# Extracted data entries
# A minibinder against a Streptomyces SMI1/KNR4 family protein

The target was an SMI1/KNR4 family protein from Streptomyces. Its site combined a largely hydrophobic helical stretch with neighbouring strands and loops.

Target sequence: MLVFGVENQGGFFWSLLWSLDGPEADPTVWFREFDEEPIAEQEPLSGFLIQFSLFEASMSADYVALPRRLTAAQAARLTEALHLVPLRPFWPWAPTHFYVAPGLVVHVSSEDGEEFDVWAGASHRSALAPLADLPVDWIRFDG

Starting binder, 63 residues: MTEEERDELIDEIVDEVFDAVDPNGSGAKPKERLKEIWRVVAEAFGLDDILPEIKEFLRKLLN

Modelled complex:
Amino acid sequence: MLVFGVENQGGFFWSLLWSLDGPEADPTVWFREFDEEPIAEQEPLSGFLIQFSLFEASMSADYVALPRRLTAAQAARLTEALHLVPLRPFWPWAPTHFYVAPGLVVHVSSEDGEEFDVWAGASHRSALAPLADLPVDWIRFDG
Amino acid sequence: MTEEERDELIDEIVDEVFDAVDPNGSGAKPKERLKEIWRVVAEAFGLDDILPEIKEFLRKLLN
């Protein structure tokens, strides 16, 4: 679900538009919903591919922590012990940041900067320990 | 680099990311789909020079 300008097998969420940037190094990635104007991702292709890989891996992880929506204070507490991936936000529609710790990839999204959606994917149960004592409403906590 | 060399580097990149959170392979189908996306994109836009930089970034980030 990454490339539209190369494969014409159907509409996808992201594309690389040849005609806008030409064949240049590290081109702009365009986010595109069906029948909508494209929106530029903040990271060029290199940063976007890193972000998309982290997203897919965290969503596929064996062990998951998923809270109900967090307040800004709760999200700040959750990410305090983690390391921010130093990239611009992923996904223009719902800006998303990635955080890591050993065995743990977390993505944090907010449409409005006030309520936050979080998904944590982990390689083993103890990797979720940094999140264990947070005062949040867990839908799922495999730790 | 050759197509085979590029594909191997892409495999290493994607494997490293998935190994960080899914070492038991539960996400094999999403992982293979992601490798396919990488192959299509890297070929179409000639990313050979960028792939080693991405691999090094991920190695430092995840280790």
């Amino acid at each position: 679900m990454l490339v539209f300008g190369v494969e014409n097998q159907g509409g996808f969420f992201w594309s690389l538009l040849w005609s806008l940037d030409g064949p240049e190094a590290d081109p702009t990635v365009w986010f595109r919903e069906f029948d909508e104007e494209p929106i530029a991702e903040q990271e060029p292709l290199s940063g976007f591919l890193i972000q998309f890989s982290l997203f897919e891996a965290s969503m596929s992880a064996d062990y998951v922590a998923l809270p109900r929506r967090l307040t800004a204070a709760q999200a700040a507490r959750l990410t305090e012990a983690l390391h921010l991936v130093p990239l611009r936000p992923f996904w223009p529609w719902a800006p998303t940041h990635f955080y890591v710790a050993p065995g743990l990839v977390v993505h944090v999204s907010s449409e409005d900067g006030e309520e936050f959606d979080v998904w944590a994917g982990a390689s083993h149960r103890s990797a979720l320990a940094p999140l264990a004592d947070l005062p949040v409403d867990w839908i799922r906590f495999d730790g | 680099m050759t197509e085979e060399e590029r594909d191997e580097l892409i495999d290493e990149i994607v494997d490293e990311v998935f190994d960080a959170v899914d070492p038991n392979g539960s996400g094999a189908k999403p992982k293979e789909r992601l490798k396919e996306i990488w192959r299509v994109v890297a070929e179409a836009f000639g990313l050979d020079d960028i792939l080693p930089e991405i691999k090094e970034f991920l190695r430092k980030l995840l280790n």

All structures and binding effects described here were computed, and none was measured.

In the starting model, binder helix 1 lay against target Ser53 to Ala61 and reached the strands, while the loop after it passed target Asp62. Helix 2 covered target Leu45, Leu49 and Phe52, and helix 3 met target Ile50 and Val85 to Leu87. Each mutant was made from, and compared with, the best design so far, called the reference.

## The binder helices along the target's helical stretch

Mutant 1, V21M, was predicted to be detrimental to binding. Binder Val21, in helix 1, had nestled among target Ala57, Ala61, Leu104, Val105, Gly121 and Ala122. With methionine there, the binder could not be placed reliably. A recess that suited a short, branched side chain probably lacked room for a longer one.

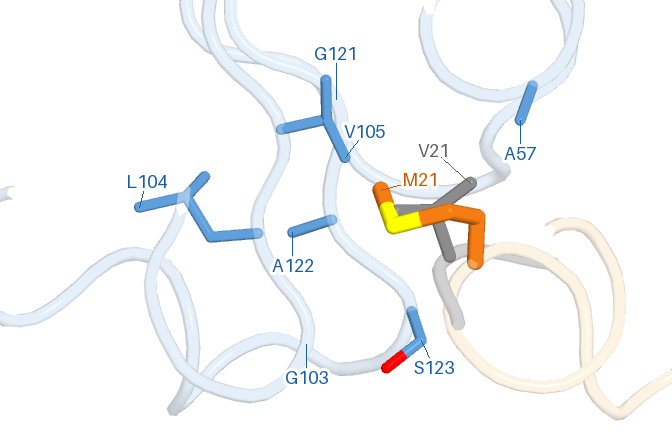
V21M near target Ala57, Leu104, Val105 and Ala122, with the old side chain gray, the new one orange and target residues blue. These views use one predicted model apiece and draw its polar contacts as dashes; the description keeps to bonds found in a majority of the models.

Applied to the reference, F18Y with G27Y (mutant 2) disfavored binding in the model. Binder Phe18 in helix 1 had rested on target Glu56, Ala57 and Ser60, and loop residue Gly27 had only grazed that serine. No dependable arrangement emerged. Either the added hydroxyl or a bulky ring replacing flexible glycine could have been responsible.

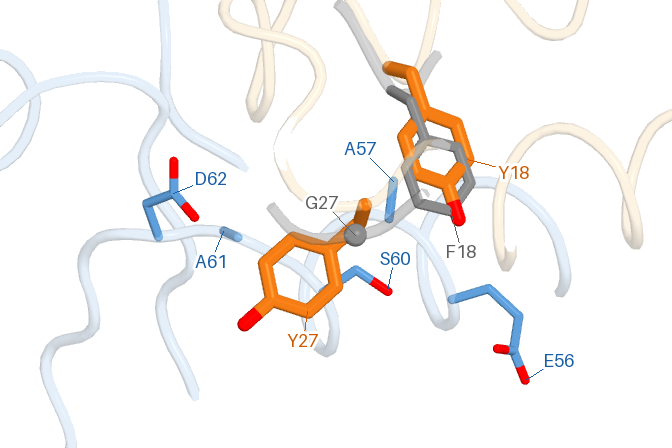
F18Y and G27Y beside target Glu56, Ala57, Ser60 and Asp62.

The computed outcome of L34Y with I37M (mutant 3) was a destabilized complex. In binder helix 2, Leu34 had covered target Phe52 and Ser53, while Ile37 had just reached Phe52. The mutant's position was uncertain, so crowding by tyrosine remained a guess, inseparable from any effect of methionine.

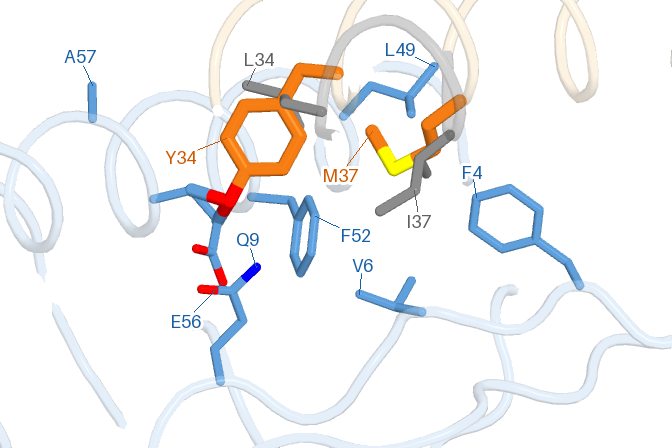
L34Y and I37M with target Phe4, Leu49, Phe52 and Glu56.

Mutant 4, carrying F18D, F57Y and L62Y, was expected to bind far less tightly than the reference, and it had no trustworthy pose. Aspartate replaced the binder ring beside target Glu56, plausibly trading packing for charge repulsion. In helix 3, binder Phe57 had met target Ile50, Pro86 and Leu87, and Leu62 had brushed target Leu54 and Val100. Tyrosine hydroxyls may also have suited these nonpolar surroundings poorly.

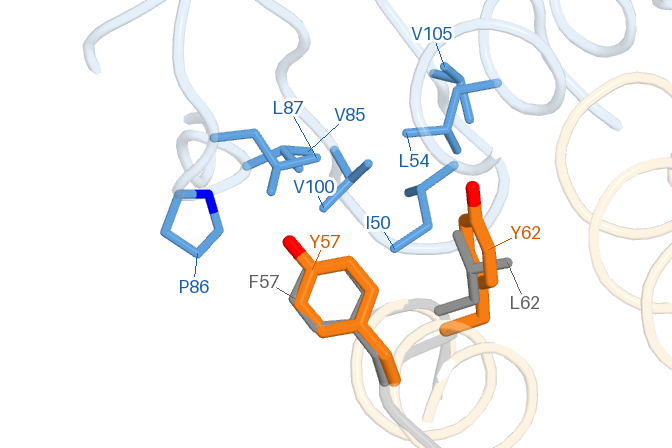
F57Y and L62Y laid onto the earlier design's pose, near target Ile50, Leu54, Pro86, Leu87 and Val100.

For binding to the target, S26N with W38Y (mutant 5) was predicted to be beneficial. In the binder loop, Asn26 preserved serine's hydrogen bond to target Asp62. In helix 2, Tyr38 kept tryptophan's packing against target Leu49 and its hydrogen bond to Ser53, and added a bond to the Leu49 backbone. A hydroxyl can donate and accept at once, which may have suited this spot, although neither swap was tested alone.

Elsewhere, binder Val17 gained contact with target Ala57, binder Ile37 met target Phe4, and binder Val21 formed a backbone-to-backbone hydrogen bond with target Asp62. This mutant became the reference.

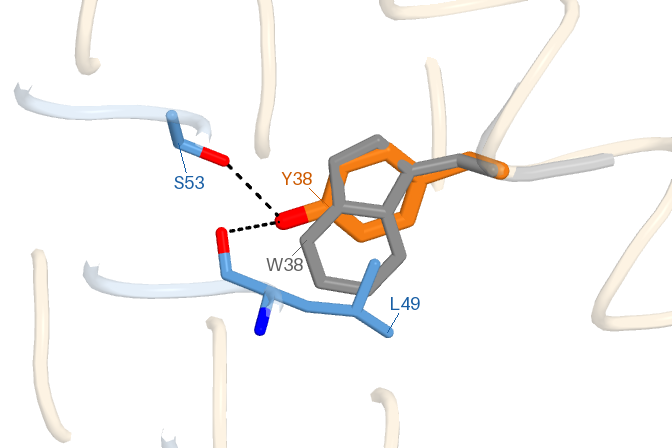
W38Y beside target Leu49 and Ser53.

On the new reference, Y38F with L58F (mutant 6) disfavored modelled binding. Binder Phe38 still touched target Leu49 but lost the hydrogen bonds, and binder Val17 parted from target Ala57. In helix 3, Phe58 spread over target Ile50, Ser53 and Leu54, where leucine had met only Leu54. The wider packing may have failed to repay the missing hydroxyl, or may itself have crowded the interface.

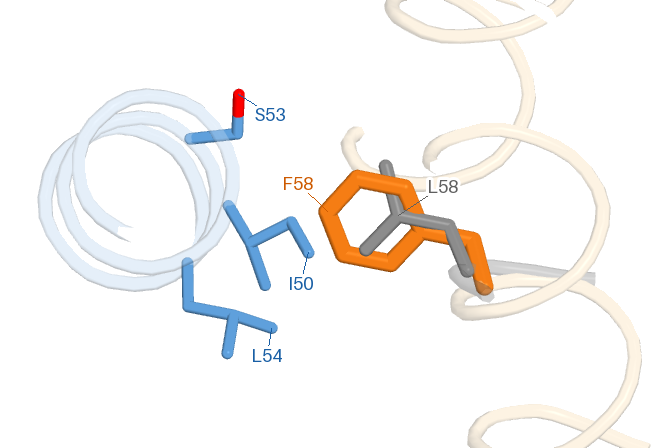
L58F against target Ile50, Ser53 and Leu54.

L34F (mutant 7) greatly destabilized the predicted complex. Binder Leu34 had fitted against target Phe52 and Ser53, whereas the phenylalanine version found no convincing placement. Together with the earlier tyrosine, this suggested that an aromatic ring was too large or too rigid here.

# Task goal
Give back the data exactly. Pictures stay out.

# Expected output
# A minibinder against a Streptomyces SMI1/KNR4 family protein

The target was an SMI1/KNR4 family protein from Streptomyces. Its site combined a largely hydrophobic helical stretch with neighbouring strands and loops.

Target sequence: MLVFGVENQGGFFWSLLWSLDGPEADPTVWFREFDEEPIAEQEPLSGFLIQFSLFEASMSADYVALPRRLTAAQAARLTEALHLVPLRPFWPWAPTHFYVAPGLVVHVSSEDGEEFDVWAGASHRSALAPLADLPVDWIRFDG

Starting binder, 63 residues: MTEEERDELIDEIVDEVFDAVDPNGSGAKPKERLKEIWRVVAEAFGLDDILPEIKEFLRKLLN

Modelled complex:
Amino acid sequence: MLVFGVENQGGFFWSLLWSLDGPEADPTVWFREFDEEPIAEQEPLSGFLIQFSLFEASMSADYVALPRRLTAAQAARLTEALHLVPLRPFWPWAPTHFYVAPGLVVHVSSEDGEEFDVWAGASHRSALAPLADLPVDWIRFDG
Amino acid sequence: MTEEERDELIDEIVDEVFDAVDPNGSGAKPKERLKEIWRVVAEAFGLDDILPEIKEFLRKLLN
């Protein structure tokens, strides 16, 4: 679900538009919903591919922590012990940041900067320990 | 680099990311789909020079 300008097998969420940037190094990635104007991702292709890989891996992880929506204070507490991936936000529609710790990839999204959606994917149960004592409403906590 | 060399580097990149959170392979189908996306994109836009930089970034980030 990454490339539209190369494969014409159907509409996808992201594309690389040849005609806008030409064949240049590290081109702009365009986010595109069906029948909508494209929106530029903040990271060029290199940063976007890193972000998309982290997203897919965290969503596929064996062990998951998923809270109900967090307040800004709760999200700040959750990410305090983690390391921010130093990239611009992923996904223009719902800006998303990635955080890591050993065995743990977390993505944090907010449409409005006030309520936050979080998904944590982990390689083993103890990797979720940094999140264990947070005062949040867990839908799922495999730790 | 050759197509085979590029594909191997892409495999290493994607494997490293998935190994960080899914070492038991539960996400094999999403992982293979992601490798396919990488192959299509890297070929179409000639990313050979960028792939080693991405691999090094991920190695430092995840280790």
């Amino acid at each position: 679900m990454l490339v539209f300008g190369v494969e014409n097998q159907g509409g996808f969420f992201w594309s690389l538009l040849w005609s806008l940037d030409g064949p240049e190094a590290d081109p702009t990635v365009w986010f595109r919903e069906f029948d909508e104007e494209p929106i530029a991702e903040q990271e060029p292709l290199s940063g976007f591919l890193i972000q998309f890989s982290l997203f897919e891996a965290s969503m596929s992880a064996d062990y998951v922590a998923l809270p109900r929506r967090l307040t800004a204070a709760q999200a700040a507490r959750l990410t305090e012990a983690l390391h921010l991936v130093p990239l611009r936000p992923f996904w223009p529609w719902a800006p998303t940041h990635f955080y890591v710790a050993p065995g743990l990839v977390v993505h944090v999204s907010s449409e409005d900067g006030e309520e936050f959606d979080v998904w944590a994917g982990a390689s083993h149960r103890s990797a979720l320990a940094p999140l264990a004592d947070l005062p949040v409403d867990w839908i799922r906590f495999d730790g | 680099m050759t197509e085979e060399e590029r594909d191997e580097l892409i495999d290493e990149i994607v494997d490293e990311v998935f190994d960080a959170v899914d070492p038991n392979g539960s996400g094999a189908k999403p992982k293979e789909r992601l490798k396919e996306i990488w192959r299509v994109v890297a070929e179409a836009f000639g990313l050979d020079d960028i792939l080693p930089e991405i691999k090094e970034f991920l190695r430092k980030l995840l280790n």

All structures and binding effects described here were computed, and none was measured.

In the starting model, binder helix 1 lay against target Ser53 to Ala61 and reached the strands, while the loop after it passed target Asp62. Helix 2 covered target Leu45, Leu49 and Phe52, and helix 3 met target Ile50 and Val85 to Leu87. Each mutant was made from, and compared with, the best design so far, called the reference.

## The binder helices along the target's helical stretch

Mutant 1, V21M, was predicted to be detrimental to binding. Binder Val21, in helix 1, had nestled among target Ala57, Ala61, Leu104, Val105, Gly121 and Ala122. With methionine there, the binder could not be placed reliably. A recess that suited a short, branched side chain probably lacked room for a longer one.

V21M near target Ala57, Leu104, Val105 and Ala122, with the old side chain gray, the new one orange and target residues blue. These views use one predicted model apiece and draw its polar contacts as dashes; the description keeps to bonds found in a majority of the models.

Applied to the reference, F18Y with G27Y (mutant 2) disfavored binding in the model. Binder Phe18 in helix 1 had rested on target Glu56, Ala57 and Ser60, and loop residue Gly27 had only grazed that serine. No dependable arrangement emerged. Either the added hydroxyl or a bulky ring replacing flexible glycine could have been responsible.

F18Y and G27Y beside target Glu56, Ala57, Ser60 and Asp62.

The computed outcome of L34Y with I37M (mutant 3) was a destabilized complex. In binder helix 2, Leu34 had covered target Phe52 and Ser53, while Ile37 had just reached Phe52. The mutant's position was uncertain, so crowding by tyrosine remained a guess, inseparable from any effect of methionine.

L34Y and I37M with target Phe4, Leu49, Phe52 and Glu56.

Mutant 4, carrying F18D, F57Y and L62Y, was expected to bind far less tightly than the reference, and it had no trustworthy pose. Aspartate replaced the binder ring beside target Glu56, plausibly trading packing for charge repulsion. In helix 3, binder Phe57 had met target Ile50, Pro86 and Leu87, and Leu62 had brushed target Leu54 and Val100. Tyrosine hydroxyls may also have suited these nonpolar surroundings poorly.

F57Y and L62Y laid onto the earlier design's pose, near target Ile50, Leu54, Pro86, Leu87 and Val100.

For binding to the target, S26N with W38Y (mutant 5) was predicted to be beneficial. In the binder loop, Asn26 preserved serine's hydrogen bond to target Asp62. In helix 2, Tyr38 kept tryptophan's packing against target Leu49 and its hydrogen bond to Ser53, and added a bond to the Leu49 backbone. A hydroxyl can donate and accept at once, which may have suited this spot, although neither swap was tested alone.

Elsewhere, binder Val17 gained contact with target Ala57, binder Ile37 met target Phe4, and binder Val21 formed a backbone-to-backbone hydrogen bond with target Asp62. This mutant became the reference.

W38Y beside target Leu49 and Ser53.

On the new reference, Y38F with L58F (mutant 6) disfavored modelled binding. Binder Phe38 still touched target Leu49 but lost the hydrogen bonds, and binder Val17 parted from target Ala57. In helix 3, Phe58 spread over target Ile50, Ser53 and Leu54, where leucine had met only Leu54. The wider packing may have failed to repay the missing hydroxyl, or may itself have crowded the interface.

L58F against target Ile50, Ser53 and Leu54.

L34F (mutant 7) greatly destabilized the predicted complex. Binder Leu34 had fitted against target Phe52 and Ser53, whereas the phenylalanine version found no convincing placement. Together with the earlier tyrosine, this suggested that an aromatic ring was too large or too rigid here.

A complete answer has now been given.